The Option Counterparty (or its affiliate) may modify its hedge positions by entering into or unwinding derivative transactions with respect to the ADSs and/or purchasing or selling ADSs or other securities of the Company in secondary market transactions at any time following the pricing of the Note Private Placement and shortly before or after the expiry or early settlement of the Zero Strike Call Option Transaction, and, the Company has been advised that the Option Counterparty may unwind its derivative transactions and/or purchase or sell ADSs or other securities of the Company in connection with the expiry of the Zero Strike Call Option Transaction or any early settlement of the Zero Strike Call Option Transaction relating to any conversion, repurchase or redemption of the Notes. Those activities could also increase (or reduce the size of any decrease in) or decrease (or reduce the size of any increase in) the market price of the ADSs and/or the Notes.

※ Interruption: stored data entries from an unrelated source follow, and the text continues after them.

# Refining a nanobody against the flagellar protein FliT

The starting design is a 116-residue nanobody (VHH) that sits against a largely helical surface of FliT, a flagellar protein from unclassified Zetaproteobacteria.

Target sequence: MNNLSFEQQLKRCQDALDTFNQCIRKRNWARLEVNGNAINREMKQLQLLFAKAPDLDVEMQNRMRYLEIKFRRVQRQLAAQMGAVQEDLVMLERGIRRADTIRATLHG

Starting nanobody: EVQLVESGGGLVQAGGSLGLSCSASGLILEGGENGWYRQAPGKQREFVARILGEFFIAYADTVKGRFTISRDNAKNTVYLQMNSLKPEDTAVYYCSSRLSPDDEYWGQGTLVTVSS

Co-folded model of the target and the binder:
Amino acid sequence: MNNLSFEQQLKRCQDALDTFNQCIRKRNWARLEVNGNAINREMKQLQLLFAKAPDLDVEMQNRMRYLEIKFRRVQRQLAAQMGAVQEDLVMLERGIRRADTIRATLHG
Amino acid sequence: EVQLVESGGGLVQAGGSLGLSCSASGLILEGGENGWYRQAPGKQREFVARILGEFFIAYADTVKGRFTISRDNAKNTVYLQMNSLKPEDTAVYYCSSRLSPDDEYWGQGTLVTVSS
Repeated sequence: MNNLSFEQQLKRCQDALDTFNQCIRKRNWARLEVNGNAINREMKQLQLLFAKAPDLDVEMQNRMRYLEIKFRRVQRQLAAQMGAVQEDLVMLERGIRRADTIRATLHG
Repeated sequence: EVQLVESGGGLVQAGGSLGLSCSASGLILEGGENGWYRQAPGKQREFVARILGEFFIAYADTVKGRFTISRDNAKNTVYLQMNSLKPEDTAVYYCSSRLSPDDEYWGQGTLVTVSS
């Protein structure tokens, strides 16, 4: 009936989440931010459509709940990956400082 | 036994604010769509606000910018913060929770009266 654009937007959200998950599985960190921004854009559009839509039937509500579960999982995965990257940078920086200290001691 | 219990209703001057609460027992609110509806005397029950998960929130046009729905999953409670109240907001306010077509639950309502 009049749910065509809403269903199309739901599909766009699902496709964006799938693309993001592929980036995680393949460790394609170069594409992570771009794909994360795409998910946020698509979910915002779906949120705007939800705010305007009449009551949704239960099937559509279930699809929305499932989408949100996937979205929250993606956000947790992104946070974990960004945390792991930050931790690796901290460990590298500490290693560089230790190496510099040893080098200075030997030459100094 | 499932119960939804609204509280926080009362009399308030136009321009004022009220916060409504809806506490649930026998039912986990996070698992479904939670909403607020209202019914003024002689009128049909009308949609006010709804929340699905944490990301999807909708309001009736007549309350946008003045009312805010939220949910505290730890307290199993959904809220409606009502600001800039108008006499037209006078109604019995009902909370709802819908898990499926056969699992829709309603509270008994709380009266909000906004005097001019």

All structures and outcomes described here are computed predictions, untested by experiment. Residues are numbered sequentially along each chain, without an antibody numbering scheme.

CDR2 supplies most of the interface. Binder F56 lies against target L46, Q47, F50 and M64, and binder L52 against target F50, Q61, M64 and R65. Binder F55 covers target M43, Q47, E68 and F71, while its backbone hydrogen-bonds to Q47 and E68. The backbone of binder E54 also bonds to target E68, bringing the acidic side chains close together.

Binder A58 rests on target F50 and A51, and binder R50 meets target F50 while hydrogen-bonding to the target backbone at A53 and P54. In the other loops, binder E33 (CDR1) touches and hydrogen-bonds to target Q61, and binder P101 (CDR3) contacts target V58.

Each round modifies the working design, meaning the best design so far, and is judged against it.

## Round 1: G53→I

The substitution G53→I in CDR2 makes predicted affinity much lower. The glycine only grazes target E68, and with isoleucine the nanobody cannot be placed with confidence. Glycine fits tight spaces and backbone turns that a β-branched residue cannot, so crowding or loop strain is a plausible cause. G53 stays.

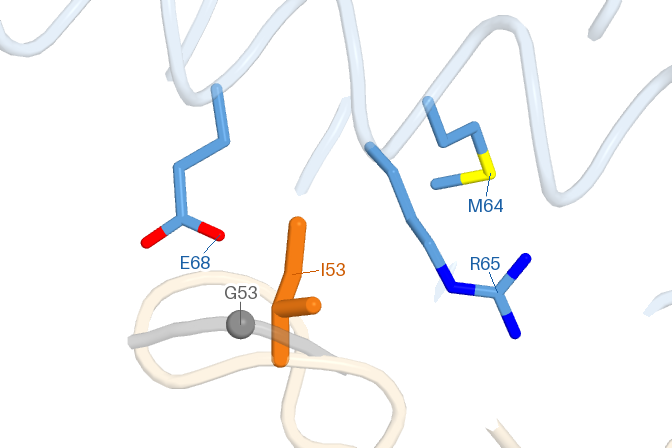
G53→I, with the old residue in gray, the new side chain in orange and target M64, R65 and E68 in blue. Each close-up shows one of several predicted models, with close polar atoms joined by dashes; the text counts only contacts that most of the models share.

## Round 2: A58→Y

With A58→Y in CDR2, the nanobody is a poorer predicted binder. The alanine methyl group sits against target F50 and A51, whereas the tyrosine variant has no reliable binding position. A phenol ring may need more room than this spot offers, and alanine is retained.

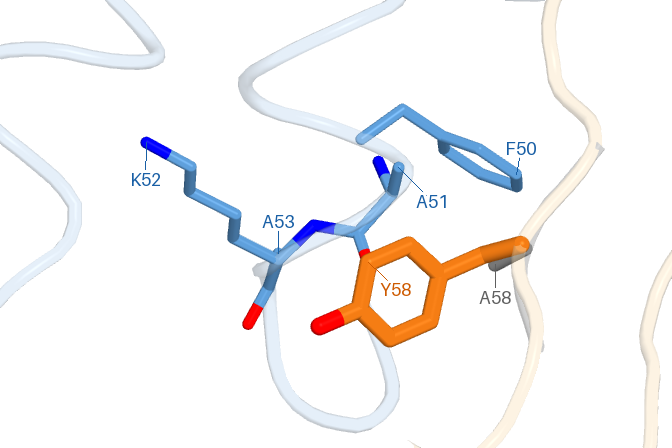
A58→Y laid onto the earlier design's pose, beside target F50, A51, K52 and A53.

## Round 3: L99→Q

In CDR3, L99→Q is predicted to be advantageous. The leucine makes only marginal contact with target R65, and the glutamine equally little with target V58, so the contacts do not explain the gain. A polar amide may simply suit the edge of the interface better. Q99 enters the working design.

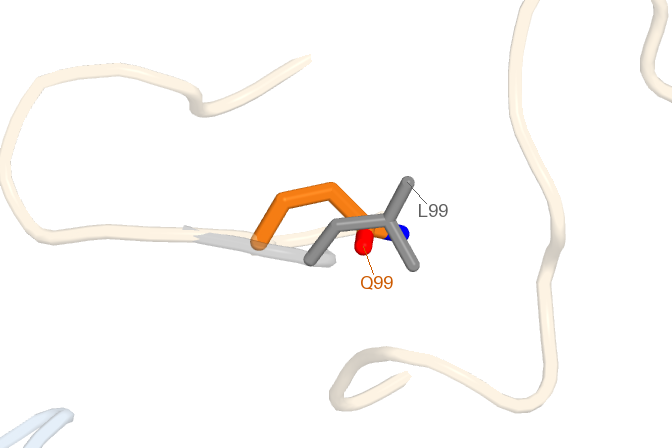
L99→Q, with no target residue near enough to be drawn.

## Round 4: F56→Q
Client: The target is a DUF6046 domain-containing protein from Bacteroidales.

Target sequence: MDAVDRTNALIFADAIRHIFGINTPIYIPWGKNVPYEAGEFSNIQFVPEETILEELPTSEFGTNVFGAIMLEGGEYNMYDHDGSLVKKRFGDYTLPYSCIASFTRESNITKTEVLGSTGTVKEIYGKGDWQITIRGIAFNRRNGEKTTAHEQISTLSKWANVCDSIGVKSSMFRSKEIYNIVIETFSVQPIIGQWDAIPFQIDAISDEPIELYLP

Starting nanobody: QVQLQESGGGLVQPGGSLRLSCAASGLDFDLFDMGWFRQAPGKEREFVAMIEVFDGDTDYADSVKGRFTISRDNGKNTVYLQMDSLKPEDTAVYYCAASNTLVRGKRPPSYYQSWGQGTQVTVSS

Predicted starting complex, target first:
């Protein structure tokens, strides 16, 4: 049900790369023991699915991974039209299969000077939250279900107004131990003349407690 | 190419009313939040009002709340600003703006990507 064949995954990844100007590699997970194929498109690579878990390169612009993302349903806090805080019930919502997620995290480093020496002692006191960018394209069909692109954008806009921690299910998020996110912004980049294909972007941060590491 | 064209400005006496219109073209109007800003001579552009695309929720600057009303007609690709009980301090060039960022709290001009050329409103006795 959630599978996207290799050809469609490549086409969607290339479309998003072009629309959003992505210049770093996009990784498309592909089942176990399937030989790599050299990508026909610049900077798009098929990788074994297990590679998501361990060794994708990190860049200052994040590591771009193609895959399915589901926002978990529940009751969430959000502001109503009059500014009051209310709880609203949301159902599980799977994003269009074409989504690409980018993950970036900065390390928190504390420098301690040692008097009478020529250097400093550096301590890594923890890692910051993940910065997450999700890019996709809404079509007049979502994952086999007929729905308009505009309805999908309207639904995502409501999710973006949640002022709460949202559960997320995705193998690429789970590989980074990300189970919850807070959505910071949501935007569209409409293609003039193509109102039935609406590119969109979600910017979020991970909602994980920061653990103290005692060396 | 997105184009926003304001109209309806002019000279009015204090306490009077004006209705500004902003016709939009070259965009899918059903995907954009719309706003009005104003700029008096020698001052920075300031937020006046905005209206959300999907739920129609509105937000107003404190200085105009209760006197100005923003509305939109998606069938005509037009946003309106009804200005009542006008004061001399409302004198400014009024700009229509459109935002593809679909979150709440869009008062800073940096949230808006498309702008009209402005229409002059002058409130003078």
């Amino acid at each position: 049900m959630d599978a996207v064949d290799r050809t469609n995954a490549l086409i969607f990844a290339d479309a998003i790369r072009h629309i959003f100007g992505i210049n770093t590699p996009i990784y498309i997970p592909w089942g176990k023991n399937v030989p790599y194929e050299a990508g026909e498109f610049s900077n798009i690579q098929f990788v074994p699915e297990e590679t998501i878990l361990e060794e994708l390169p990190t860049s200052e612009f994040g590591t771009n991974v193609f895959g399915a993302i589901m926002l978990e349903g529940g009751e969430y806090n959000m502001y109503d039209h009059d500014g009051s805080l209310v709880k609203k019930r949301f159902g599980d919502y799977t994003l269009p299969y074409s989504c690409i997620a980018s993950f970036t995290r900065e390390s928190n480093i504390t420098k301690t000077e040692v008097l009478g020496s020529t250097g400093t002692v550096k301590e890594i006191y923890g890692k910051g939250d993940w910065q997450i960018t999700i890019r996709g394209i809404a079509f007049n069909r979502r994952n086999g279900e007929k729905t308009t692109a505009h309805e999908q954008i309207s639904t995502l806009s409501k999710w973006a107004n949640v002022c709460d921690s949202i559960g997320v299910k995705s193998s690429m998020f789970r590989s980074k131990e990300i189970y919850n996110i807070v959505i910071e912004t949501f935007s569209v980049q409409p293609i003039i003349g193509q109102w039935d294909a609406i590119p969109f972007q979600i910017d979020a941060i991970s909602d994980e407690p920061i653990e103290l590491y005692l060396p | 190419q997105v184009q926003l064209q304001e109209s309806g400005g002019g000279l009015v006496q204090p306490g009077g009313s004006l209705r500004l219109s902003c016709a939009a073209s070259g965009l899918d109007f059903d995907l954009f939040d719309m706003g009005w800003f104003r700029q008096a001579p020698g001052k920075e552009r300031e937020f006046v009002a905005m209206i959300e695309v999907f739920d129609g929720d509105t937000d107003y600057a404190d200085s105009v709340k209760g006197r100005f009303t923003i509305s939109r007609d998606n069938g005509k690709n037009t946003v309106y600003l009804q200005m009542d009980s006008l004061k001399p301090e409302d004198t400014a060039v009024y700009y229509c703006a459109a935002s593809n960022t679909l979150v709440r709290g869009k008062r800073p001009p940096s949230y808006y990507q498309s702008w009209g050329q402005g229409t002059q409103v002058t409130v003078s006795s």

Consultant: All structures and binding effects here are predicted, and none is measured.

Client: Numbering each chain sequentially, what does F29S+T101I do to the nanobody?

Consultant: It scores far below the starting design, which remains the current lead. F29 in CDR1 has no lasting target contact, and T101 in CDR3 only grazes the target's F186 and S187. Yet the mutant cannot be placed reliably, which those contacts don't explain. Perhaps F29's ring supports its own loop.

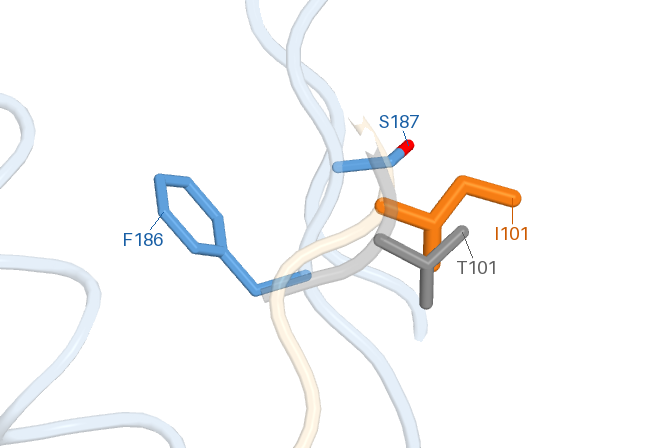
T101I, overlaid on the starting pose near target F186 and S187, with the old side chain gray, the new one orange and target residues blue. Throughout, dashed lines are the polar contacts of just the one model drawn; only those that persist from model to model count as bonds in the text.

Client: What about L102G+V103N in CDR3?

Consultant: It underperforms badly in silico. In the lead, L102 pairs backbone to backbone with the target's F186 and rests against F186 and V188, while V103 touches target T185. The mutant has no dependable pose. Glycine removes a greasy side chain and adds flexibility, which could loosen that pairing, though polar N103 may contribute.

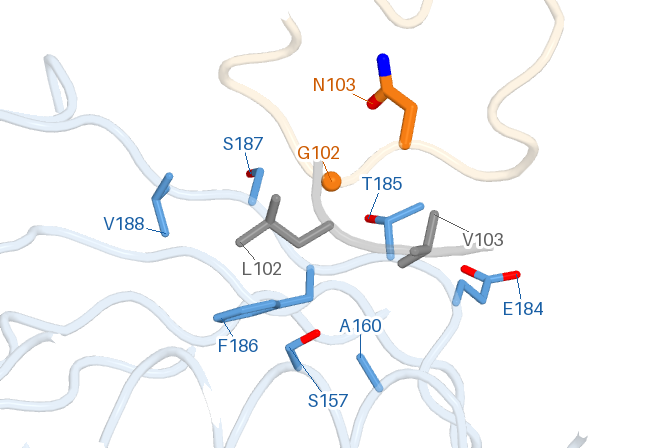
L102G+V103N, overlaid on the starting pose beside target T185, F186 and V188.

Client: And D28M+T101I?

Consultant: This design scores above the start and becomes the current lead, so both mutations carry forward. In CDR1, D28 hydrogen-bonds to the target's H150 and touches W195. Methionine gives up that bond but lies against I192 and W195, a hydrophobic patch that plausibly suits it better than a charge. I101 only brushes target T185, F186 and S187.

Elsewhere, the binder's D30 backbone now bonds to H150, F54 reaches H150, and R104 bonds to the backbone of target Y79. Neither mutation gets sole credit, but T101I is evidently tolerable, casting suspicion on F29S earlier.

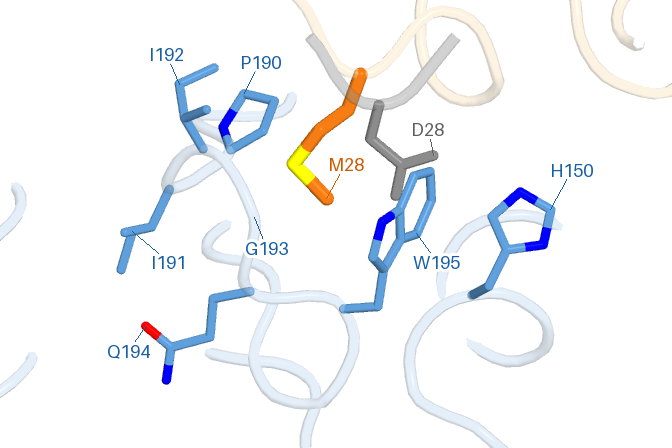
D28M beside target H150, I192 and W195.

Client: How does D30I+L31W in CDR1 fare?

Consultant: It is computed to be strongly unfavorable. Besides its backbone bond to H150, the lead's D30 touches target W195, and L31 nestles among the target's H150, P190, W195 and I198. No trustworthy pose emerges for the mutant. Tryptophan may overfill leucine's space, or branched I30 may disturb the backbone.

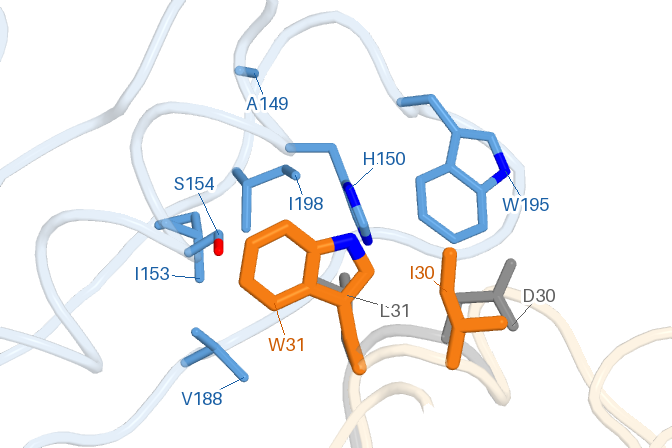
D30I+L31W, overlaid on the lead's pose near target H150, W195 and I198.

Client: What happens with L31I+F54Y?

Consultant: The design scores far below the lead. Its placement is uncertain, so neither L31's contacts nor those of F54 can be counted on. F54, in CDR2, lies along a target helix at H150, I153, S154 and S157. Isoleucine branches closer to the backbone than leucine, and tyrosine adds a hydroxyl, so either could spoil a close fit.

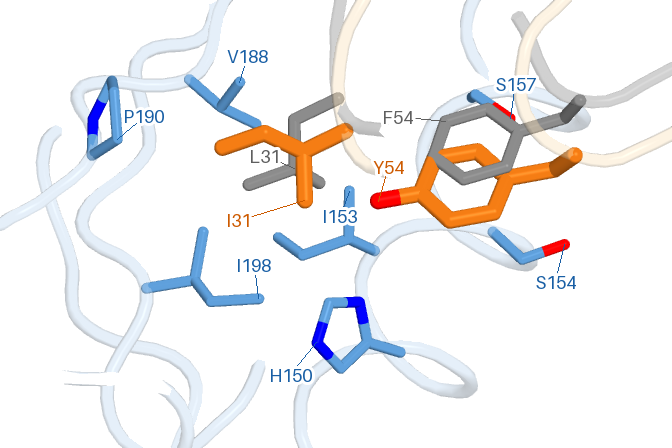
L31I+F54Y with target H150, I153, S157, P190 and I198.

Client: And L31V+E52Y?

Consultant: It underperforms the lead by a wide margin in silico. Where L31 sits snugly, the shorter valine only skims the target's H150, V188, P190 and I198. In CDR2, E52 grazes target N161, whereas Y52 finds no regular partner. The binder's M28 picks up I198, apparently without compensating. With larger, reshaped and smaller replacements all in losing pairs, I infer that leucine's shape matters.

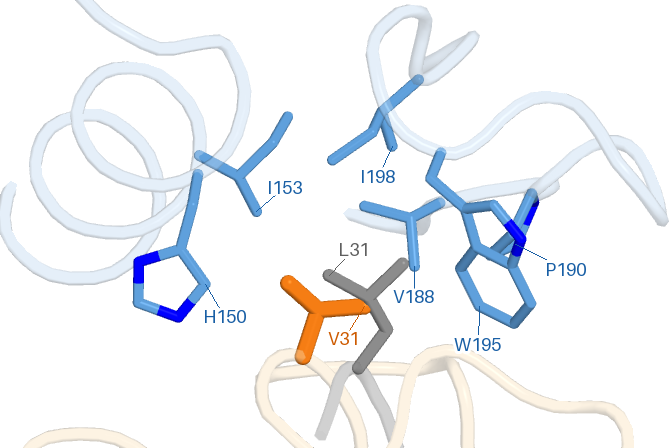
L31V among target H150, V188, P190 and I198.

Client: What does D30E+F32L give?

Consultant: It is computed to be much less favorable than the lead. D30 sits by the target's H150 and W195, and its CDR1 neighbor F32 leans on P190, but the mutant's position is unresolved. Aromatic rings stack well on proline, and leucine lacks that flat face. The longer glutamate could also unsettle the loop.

This press release does not constitute an offer to sell or a solicitation of an offer to buy any securities, nor will there be any sale of these securities in any state or jurisdiction in which such an offer, solicitation or sale would be unlawful prior to registration or qualification under the securities laws of any such state or other jurisdiction. This press release contains information about the pending ADS Offering and Note Private Placement, and there can be no assurance that these offerings will be completed.